Los Angeles – Irish motivational speaker, Mark Pollock, has regained his ability to walk using a Robotic Exoskeleton and Electrical Spinal Cord Stimulation, developed by UCLA. Pollock, who lost sight 16 years ago, has won the battle over his paralysis after he fell down from a second story window in 2010.
After the accident in 2010, physicians told Pollock that it will be hard, if not impossible, to recover the sensation of function below the waist, arguing that his spine had been pierced by broken bones in two places.
However, Pollock spent almost four years receiving aggressive rehabilitation treatment before arriving at the University of California, Los Angeles as a part of a study led by Professor V. Reggie Edgerton.
Using an Ekso suit, Pollok regained sensation and function below his waist. He first went through five days of electrical stimulation, which was administered to the area of his spine, and then trained for another 2 weeks.
“In the last few weeks of the trial, my heart rate hit 138 beats per minute,” Pollock said in a statement. “This is an aerobic training zone, a rate I haven’t even come close to since being paralyzed while walking in the robot alone, without these interventions. That was a very exciting, emotional moment for me, having spent my whole adult life before breaking my back as an athlete.”
How was it possible?
The Ekso suit is a battery-powered wearable training exoskeleton designed to help survivors of stroke, spinal cord injury or other injuries to move their legs as they were walking. It captures data that allow the scientists to see how much of the effort is made by the patient and how much is aided by the suit.

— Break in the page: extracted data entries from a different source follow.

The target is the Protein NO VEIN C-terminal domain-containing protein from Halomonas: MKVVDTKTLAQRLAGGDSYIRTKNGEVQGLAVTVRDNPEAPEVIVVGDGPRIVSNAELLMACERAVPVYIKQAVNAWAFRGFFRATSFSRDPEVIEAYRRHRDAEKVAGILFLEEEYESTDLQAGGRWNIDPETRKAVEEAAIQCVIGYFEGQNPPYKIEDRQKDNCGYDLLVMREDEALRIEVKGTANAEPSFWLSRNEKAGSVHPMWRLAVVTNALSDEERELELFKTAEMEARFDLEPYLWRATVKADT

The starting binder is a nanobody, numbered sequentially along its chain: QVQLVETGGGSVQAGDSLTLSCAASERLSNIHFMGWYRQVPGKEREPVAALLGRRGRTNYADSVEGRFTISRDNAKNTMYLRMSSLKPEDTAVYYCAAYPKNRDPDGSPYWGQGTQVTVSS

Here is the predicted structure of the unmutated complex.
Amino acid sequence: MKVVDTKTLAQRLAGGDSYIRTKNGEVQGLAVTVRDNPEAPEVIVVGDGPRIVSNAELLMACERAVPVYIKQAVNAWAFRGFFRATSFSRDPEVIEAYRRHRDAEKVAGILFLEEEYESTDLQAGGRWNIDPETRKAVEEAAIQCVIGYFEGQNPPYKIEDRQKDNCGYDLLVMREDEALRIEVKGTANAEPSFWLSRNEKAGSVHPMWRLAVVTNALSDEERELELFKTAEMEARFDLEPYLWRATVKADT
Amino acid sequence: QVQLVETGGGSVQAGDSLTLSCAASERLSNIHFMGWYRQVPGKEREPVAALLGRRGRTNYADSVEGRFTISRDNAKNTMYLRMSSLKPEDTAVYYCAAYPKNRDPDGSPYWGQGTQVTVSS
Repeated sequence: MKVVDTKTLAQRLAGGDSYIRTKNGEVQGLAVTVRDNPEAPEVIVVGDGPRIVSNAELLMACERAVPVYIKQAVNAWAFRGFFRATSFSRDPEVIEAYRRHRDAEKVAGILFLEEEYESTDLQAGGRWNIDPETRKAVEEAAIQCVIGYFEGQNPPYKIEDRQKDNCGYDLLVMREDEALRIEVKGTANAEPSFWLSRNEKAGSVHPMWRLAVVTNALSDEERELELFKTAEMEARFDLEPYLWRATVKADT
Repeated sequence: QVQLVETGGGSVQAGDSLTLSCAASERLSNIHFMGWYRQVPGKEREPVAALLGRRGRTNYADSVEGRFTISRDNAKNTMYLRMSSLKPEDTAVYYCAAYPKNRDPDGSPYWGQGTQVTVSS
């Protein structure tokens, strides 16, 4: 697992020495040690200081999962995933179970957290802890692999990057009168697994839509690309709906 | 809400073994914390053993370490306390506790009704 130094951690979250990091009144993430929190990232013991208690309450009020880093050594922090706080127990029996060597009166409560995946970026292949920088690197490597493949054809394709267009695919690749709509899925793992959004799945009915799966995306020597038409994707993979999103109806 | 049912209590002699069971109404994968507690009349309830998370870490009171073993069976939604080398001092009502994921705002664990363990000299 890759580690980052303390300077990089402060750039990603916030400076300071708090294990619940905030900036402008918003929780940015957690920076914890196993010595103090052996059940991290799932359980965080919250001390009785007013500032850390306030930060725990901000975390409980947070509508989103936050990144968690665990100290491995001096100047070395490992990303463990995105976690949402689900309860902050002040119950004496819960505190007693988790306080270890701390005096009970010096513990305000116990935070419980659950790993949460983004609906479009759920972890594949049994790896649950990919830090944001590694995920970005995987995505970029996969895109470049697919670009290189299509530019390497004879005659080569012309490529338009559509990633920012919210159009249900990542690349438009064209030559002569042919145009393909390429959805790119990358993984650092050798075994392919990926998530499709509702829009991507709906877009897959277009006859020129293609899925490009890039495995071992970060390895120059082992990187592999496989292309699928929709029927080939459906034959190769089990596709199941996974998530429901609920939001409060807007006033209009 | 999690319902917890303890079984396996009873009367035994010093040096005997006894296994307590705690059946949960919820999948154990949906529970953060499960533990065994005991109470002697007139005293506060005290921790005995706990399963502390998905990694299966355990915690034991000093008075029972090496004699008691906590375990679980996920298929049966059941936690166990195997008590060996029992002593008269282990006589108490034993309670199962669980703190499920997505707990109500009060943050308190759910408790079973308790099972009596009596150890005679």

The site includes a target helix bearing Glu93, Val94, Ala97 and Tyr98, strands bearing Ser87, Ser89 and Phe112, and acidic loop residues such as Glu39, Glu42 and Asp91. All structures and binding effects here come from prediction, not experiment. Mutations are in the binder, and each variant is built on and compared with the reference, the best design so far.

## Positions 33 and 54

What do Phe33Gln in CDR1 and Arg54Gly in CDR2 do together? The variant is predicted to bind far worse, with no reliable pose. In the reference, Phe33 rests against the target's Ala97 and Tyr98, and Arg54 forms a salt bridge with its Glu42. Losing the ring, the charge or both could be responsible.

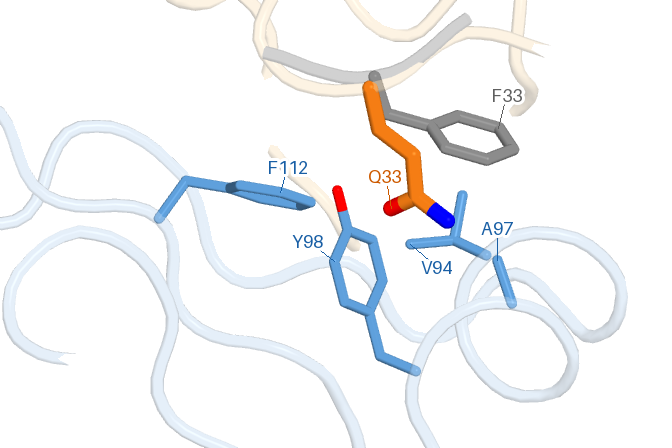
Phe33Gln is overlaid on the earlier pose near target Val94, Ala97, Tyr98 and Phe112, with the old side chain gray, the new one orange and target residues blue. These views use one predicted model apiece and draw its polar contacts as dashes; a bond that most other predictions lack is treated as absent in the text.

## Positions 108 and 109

Pollock’s data showed he was able to assist the Ekso suit during stepping.
In the world’s largest international society of biomedical engineers, professor Engerton – a neurobiology, neurosurgery, physiology and integrative biology professor who is also the study’s senior author-, explained that the electrical spinal stimulation may be responsible for starting the process that helped Pollock in the task of moving, for electrical stimulation seemed to have reawakened spinal neurons which later recognize sensations and respond.
Although Pollock cannot walk on his own, Edgerton believes that even gaining 50 percent of lost control is a highly significant change. These efforts could be used as a proof of the treatments’ effectiveness. He stated that those who are not completely paralyzed “will have the opportunity to use these types of interventions to further improve their level of function.”